Write out each line below precisely, passing over the pictures.
————
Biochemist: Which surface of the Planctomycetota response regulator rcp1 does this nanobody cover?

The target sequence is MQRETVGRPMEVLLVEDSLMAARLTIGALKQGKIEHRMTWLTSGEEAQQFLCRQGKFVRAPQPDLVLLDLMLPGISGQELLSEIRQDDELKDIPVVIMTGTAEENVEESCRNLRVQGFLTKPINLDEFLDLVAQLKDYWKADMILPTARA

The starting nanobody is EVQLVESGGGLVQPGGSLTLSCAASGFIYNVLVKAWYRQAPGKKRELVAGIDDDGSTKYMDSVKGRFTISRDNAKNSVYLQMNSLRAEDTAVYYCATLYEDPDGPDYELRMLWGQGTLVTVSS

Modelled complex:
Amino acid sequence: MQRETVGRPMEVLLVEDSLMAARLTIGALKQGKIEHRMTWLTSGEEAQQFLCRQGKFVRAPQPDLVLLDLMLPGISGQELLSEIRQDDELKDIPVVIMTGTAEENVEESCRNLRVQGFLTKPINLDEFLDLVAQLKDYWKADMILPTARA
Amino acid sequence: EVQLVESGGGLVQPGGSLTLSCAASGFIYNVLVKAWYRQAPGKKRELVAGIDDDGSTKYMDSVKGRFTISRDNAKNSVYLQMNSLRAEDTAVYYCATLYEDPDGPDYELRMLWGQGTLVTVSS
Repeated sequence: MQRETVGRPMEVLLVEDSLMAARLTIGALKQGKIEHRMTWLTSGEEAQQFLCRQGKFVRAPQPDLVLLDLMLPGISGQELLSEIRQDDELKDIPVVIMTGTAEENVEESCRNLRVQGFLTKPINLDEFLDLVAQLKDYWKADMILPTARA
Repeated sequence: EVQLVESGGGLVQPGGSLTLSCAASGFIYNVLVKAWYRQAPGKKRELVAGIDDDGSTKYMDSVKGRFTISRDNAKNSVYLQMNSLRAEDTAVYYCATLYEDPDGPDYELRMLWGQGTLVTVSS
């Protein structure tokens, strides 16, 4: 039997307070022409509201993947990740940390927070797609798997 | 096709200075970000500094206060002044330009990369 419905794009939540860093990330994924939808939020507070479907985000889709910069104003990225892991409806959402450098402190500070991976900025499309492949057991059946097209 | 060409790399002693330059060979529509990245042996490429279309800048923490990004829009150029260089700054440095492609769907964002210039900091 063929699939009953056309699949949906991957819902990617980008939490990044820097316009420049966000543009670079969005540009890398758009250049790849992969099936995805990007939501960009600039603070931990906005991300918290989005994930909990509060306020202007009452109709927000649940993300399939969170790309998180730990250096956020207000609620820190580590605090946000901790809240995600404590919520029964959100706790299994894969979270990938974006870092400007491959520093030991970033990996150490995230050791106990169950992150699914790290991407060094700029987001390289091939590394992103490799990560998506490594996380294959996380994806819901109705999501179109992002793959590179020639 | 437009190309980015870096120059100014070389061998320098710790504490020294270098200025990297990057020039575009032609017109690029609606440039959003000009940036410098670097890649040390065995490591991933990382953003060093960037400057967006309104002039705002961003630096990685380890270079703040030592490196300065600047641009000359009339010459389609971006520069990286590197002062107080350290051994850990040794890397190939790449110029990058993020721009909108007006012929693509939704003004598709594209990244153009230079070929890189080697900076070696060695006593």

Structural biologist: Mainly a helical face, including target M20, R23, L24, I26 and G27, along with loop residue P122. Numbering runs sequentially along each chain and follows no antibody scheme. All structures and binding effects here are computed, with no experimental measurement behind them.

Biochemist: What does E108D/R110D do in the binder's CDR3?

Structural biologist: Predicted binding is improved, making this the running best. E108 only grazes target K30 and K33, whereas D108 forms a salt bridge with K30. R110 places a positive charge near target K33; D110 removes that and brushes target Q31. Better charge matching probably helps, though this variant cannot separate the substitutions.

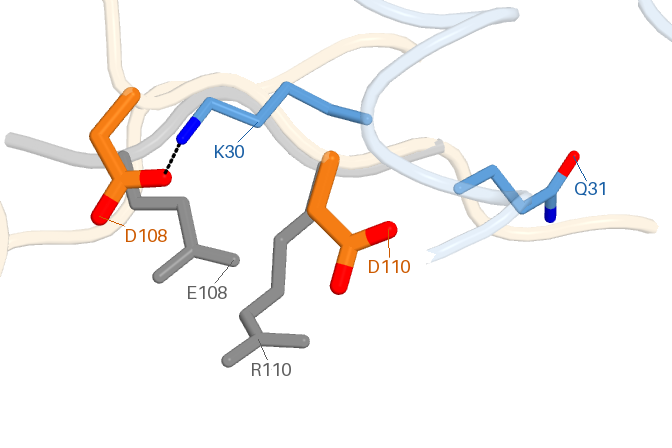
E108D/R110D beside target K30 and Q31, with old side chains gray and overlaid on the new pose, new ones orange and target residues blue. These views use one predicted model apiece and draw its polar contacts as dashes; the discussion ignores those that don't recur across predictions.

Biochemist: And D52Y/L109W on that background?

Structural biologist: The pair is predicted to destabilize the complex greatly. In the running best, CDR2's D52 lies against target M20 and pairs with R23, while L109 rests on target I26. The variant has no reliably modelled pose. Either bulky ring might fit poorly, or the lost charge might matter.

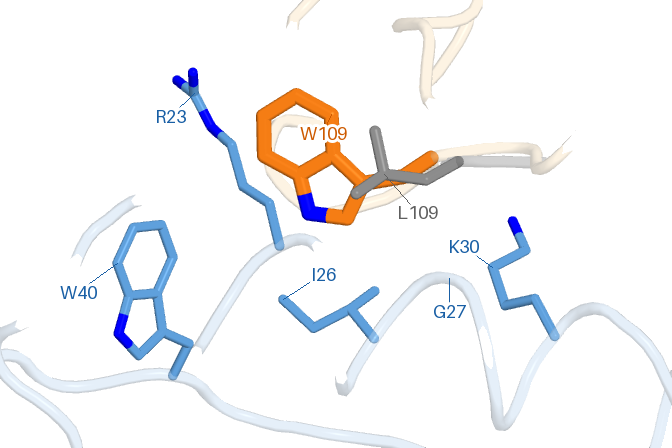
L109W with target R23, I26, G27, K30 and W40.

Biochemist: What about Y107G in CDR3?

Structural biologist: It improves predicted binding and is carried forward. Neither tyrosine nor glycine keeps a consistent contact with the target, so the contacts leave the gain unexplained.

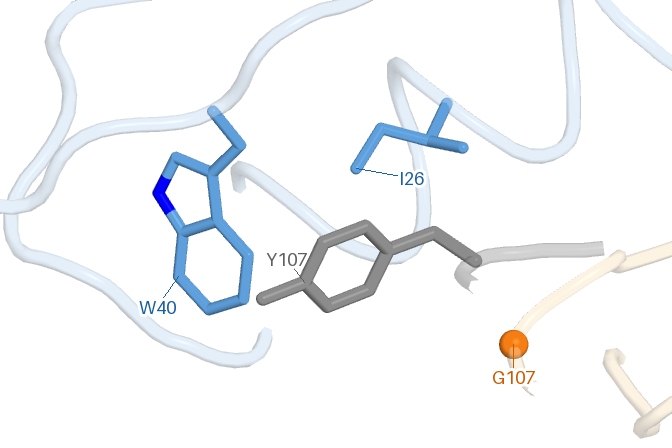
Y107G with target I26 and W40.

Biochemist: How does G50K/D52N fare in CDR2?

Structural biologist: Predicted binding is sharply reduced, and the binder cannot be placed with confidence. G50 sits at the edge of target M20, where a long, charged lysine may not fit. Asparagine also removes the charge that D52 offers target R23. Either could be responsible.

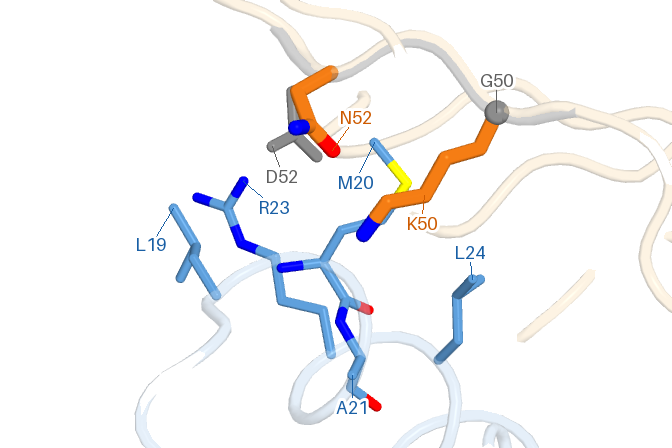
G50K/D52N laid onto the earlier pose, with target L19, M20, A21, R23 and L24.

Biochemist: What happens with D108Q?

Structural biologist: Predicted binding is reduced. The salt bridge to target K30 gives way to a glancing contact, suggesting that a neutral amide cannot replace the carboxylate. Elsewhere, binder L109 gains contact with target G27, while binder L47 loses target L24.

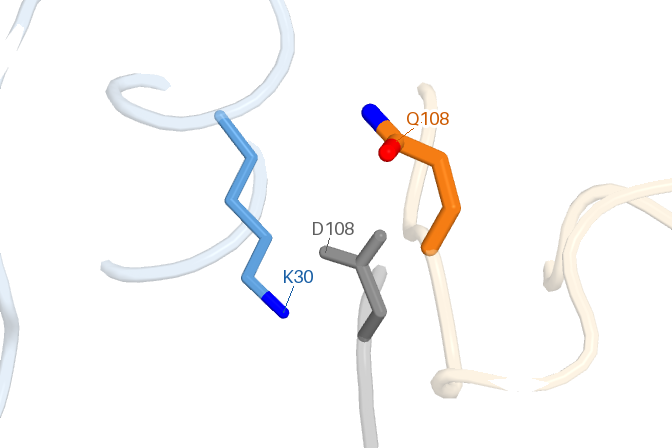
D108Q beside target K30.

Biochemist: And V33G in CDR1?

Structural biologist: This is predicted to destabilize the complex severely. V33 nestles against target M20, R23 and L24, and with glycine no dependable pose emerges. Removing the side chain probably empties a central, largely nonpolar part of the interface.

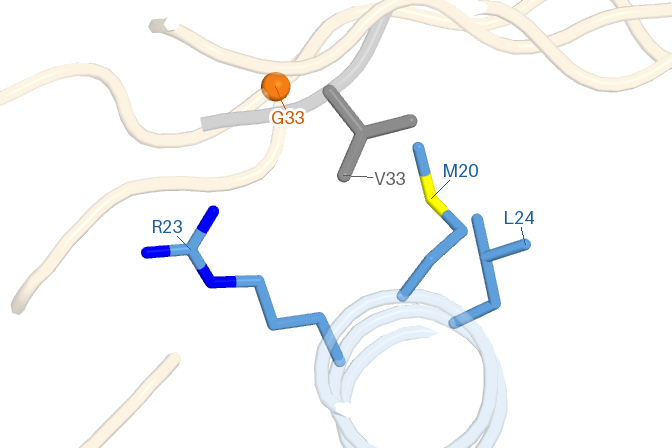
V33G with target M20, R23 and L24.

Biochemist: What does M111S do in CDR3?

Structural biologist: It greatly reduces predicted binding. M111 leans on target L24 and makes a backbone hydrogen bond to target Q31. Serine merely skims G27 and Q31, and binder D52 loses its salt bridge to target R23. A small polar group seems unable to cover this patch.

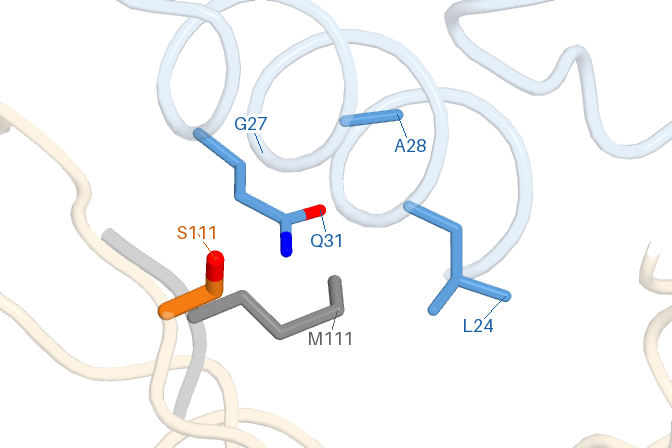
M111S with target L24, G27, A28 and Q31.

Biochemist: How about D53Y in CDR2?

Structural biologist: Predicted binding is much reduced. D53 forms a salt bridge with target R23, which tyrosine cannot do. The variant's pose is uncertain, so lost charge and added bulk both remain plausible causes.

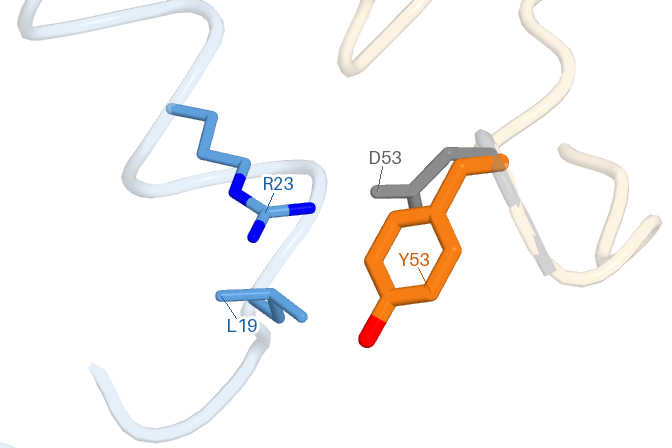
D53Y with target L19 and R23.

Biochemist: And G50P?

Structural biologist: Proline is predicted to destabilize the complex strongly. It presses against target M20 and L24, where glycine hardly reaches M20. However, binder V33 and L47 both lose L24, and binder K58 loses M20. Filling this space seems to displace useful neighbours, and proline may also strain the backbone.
————
▶ Answer box:
Biochemist: Which surface of the Planctomycetota response regulator rcp1 does this nanobody cover?

The target sequence is MQRETVGRPMEVLLVEDSLMAARLTIGALKQGKIEHRMTWLTSGEEAQQFLCRQGKFVRAPQPDLVLLDLMLPGISGQELLSEIRQDDELKDIPVVIMTGTAEENVEESCRNLRVQGFLTKPINLDEFLDLVAQLKDYWKADMILPTARA

The starting nanobody is EVQLVESGGGLVQPGGSLTLSCAASGFIYNVLVKAWYRQAPGKKRELVAGIDDDGSTKYMDSVKGRFTISRDNAKNSVYLQMNSLRAEDTAVYYCATLYEDPDGPDYELRMLWGQGTLVTVSS

Modelled complex:
Amino acid sequence: MQRETVGRPMEVLLVEDSLMAARLTIGALKQGKIEHRMTWLTSGEEAQQFLCRQGKFVRAPQPDLVLLDLMLPGISGQELLSEIRQDDELKDIPVVIMTGTAEENVEESCRNLRVQGFLTKPINLDEFLDLVAQLKDYWKADMILPTARA
Amino acid sequence: EVQLVESGGGLVQPGGSLTLSCAASGFIYNVLVKAWYRQAPGKKRELVAGIDDDGSTKYMDSVKGRFTISRDNAKNSVYLQMNSLRAEDTAVYYCATLYEDPDGPDYELRMLWGQGTLVTVSS
Repeated sequence: MQRETVGRPMEVLLVEDSLMAARLTIGALKQGKIEHRMTWLTSGEEAQQFLCRQGKFVRAPQPDLVLLDLMLPGISGQELLSEIRQDDELKDIPVVIMTGTAEENVEESCRNLRVQGFLTKPINLDEFLDLVAQLKDYWKADMILPTARA
Repeated sequence: EVQLVESGGGLVQPGGSLTLSCAASGFIYNVLVKAWYRQAPGKKRELVAGIDDDGSTKYMDSVKGRFTISRDNAKNSVYLQMNSLRAEDTAVYYCATLYEDPDGPDYELRMLWGQGTLVTVSS
């Protein structure tokens, strides 16, 4: 039997307070022409509201993947990740940390927070797609798997 | 096709200075970000500094206060002044330009990369 419905794009939540860093990330994924939808939020507070479907985000889709910069104003990225892991409806959402450098402190500070991976900025499309492949057991059946097209 | 060409790399002693330059060979529509990245042996490429279309800048923490990004829009150029260089700054440095492609769907964002210039900091 063929699939009953056309699949949906991957819902990617980008939490990044820097316009420049966000543009670079969005540009890398758009250049790849992969099936995805990007939501960009600039603070931990906005991300918290989005994930909990509060306020202007009452109709927000649940993300399939969170790309998180730990250096956020207000609620820190580590605090946000901790809240995600404590919520029964959100706790299994894969979270990938974006870092400007491959520093030991970033990996150490995230050791106990169950992150699914790290991407060094700029987001390289091939590394992103490799990560998506490594996380294959996380994806819901109705999501179109992002793959590179020639 | 437009190309980015870096120059100014070389061998320098710790504490020294270098200025990297990057020039575009032609017109690029609606440039959003000009940036410098670097890649040390065995490591991933990382953003060093960037400057967006309104002039705002961003630096990685380890270079703040030592490196300065600047641009000359009339010459389609971006520069990286590197002062107080350290051994850990040794890397190939790449110029990058993020721009909108007006012929693509939704003004598709594209990244153009230079070929890189080697900076070696060695006593």

Structural biologist: Mainly a helical face, including target M20, R23, L24, I26 and G27, along with loop residue P122. Numbering runs sequentially along each chain and follows no antibody scheme. All structures and binding effects here are computed, with no experimental measurement behind them.

Biochemist: What does E108D/R110D do in the binder's CDR3?

Structural biologist: Predicted binding is improved, making this the running best. E108 only grazes target K30 and K33, whereas D108 forms a salt bridge with K30. R110 places a positive charge near target K33; D110 removes that and brushes target Q31. Better charge matching probably helps, though this variant cannot separate the substitutions.

E108D/R110D beside target K30 and Q31, with old side chains gray and overlaid on the new pose, new ones orange and target residues blue. These views use one predicted model apiece and draw its polar contacts as dashes; the discussion ignores those that don't recur across predictions.

Biochemist: And D52Y/L109W on that background?

Structural biologist: The pair is predicted to destabilize the complex greatly. In the running best, CDR2's D52 lies against target M20 and pairs with R23, while L109 rests on target I26. The variant has no reliably modelled pose. Either bulky ring might fit poorly, or the lost charge might matter.

L109W with target R23, I26, G27, K30 and W40.

Biochemist: What about Y107G in CDR3?

Structural biologist: It improves predicted binding and is carried forward. Neither tyrosine nor glycine keeps a consistent contact with the target, so the contacts leave the gain unexplained.

Y107G with target I26 and W40.

Biochemist: How does G50K/D52N fare in CDR2?

Structural biologist: Predicted binding is sharply reduced, and the binder cannot be placed with confidence. G50 sits at the edge of target M20, where a long, charged lysine may not fit. Asparagine also removes the charge that D52 offers target R23. Either could be responsible.

G50K/D52N laid onto the earlier pose, with target L19, M20, A21, R23 and L24.

Biochemist: What happens with D108Q?

Structural biologist: Predicted binding is reduced. The salt bridge to target K30 gives way to a glancing contact, suggesting that a neutral amide cannot replace the carboxylate. Elsewhere, binder L109 gains contact with target G27, while binder L47 loses target L24.

D108Q beside target K30.

Biochemist: And V33G in CDR1?

Structural biologist: This is predicted to destabilize the complex severely. V33 nestles against target M20, R23 and L24, and with glycine no dependable pose emerges. Removing the side chain probably empties a central, largely nonpolar part of the interface.

V33G with target M20, R23 and L24.

Biochemist: What does M111S do in CDR3?

Structural biologist: It greatly reduces predicted binding. M111 leans on target L24 and makes a backbone hydrogen bond to target Q31. Serine merely skims G27 and Q31, and binder D52 loses its salt bridge to target R23. A small polar group seems unable to cover this patch.

M111S with target L24, G27, A28 and Q31.

Biochemist: How about D53Y in CDR2?

Structural biologist: Predicted binding is much reduced. D53 forms a salt bridge with target R23, which tyrosine cannot do. The variant's pose is uncertain, so lost charge and added bulk both remain plausible causes.

D53Y with target L19 and R23.

Biochemist: And G50P?

Structural biologist: Proline is predicted to destabilize the complex strongly. It presses against target M20 and L24, where glycine hardly reaches M20. However, binder V33 and L47 both lose L24, and binder K58 loses M20. Filling this space seems to displace useful neighbours, and proline may also strain the backbone.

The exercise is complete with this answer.